La part du colibri est une légende amérindienne qui a fait mouche dans les milieux écolos, alternatifs et décroissants : Dans une forêt en flammes, tous les animaux restent stoïques devant la catastrophe (? )… Sauf un petit colibri, qui s’acharne à pisser sur le feu. Un tatou lui demande alors ce qu’il peut bien foutre, et le colibri répond :« je fais ma part ».
Ce conte véhicule l’espoir de la force collective, mais avoue finalement l’impuissance des initiatives individuelles, quand elles sont imaginées sous l ‘angle de « si tout le monde faisait pareil » :
Ce pauvre colibri aura beau pisser sur le feu, il finira les ailes cramées. Il aura beau se vider la vessie, il ne pourra rien faire contre la force du feu qui le dépasse. Il aurait mieux fait de se barrer vite fait plutôt que de jouer les héros.
Une action individuelle peut passer complètement à côté de son objectif, quand elle est bercée par l’illusion de sa généralisation. Quand par exemple, face à la disparition des abeilles, mille personnes décident de construire des ruches pour faire perdurer l’espèce, hé bien il y en a 20 000 autres qui décident de ne pas le faire (ou qui ne peuvent pas), et il ne restera au bout du compte que la bonne conscience de s’être dit « J’ai fait ma part de petit colibri », mais des abeilles, il n’y en aura plus.

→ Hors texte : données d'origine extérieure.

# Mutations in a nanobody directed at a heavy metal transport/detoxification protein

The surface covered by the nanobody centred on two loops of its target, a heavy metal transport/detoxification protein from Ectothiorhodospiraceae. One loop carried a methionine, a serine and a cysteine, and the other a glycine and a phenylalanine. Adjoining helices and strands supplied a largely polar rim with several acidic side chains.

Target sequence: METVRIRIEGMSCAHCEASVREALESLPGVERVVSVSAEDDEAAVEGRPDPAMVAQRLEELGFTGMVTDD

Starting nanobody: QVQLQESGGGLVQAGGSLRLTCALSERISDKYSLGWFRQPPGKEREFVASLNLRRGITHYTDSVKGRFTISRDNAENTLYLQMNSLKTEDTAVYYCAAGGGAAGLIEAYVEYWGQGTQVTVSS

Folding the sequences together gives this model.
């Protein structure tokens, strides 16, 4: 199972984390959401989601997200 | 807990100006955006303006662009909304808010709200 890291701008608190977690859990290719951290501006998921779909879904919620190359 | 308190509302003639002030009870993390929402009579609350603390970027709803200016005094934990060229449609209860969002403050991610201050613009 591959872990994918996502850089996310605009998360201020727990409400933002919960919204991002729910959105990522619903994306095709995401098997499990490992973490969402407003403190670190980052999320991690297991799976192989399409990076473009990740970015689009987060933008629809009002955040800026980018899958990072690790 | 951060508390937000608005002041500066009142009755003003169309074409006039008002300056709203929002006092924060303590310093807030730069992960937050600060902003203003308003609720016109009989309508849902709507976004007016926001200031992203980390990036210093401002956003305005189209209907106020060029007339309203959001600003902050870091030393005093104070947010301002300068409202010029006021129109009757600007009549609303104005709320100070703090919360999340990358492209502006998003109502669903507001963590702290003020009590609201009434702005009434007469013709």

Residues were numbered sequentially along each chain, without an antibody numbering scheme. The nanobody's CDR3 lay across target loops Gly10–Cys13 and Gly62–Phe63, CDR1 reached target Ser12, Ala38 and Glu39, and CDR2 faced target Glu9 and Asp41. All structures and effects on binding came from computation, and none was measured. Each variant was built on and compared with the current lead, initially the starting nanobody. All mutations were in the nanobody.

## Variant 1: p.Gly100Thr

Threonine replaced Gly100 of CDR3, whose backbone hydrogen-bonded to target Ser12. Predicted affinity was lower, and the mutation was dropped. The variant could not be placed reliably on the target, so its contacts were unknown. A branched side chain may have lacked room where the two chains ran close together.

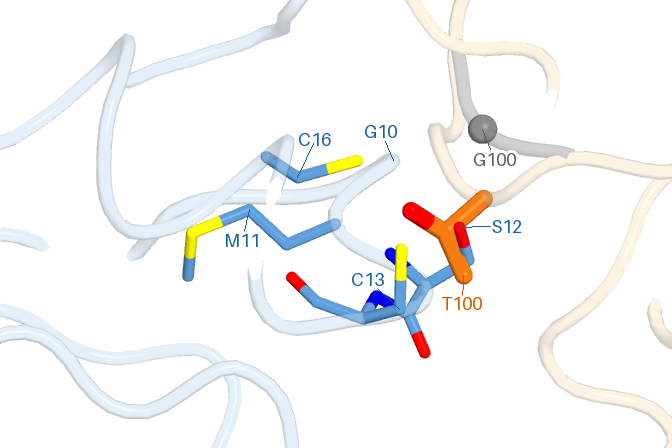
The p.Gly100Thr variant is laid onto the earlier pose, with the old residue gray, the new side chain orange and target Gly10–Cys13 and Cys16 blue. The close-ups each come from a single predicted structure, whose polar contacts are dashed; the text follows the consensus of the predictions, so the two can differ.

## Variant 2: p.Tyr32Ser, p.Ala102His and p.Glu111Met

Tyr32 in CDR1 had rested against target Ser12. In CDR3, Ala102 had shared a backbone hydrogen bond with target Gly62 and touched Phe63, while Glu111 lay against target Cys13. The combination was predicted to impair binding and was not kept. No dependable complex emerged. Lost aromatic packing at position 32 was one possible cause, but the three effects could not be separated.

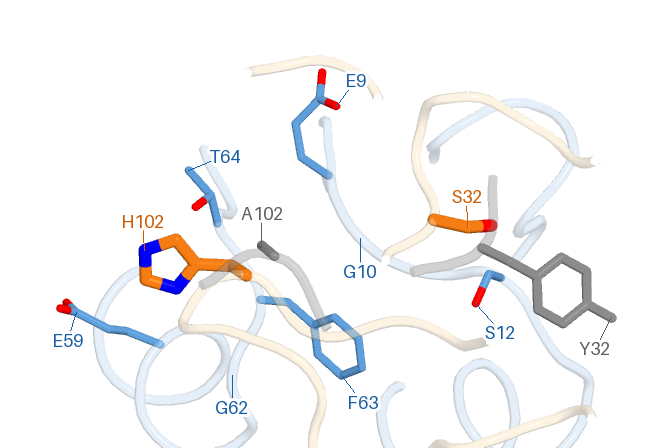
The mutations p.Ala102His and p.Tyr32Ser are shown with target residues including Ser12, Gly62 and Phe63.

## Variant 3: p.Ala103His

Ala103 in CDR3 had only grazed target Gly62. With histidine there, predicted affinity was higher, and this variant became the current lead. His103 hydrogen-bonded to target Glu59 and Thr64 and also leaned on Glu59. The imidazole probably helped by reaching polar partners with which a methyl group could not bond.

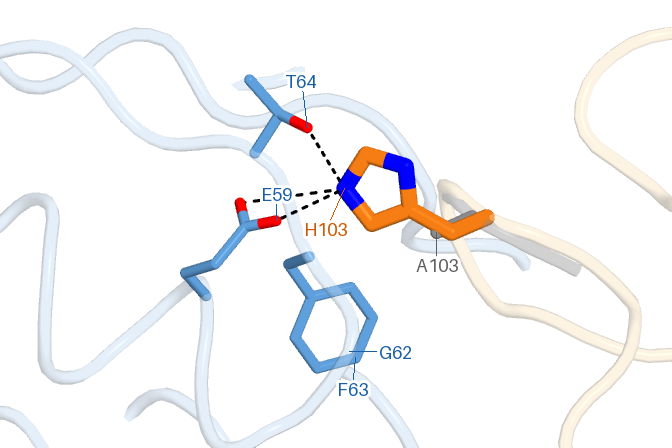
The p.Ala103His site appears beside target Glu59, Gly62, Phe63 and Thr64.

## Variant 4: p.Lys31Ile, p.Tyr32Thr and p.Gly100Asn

Il ne s’agit pas ici de condamner une initiative pour ce qu’elle est, ou de la juger inutile, mais de pointer du doigt l’absurdité de vouloir viser des cibles hors de portée. Par exemple, il est sûrement bien plus accessible, et honnête, de se mettre au jardinage quand le but est de se faire plaisir, de tuer le temps, de le faire par fierté personnelle, ou avec la volonté inavouée de montrer le « bon exemple », plutôt qu’avec l’espoir de mettre un frein à l’agriculture intensive, qui de toute façon s’en bat gentiment les couilles.
Une initiative, pour ne pas être perdue d’avance, ne peut être envisagée que si elle contient déjà en elle toute sa force et sa perspective. Se contenter de faire sa part, c’est se désavouer en tant qu’individu.
Extrait de Kanyar N°1, journal anarchiste, Strasbourg."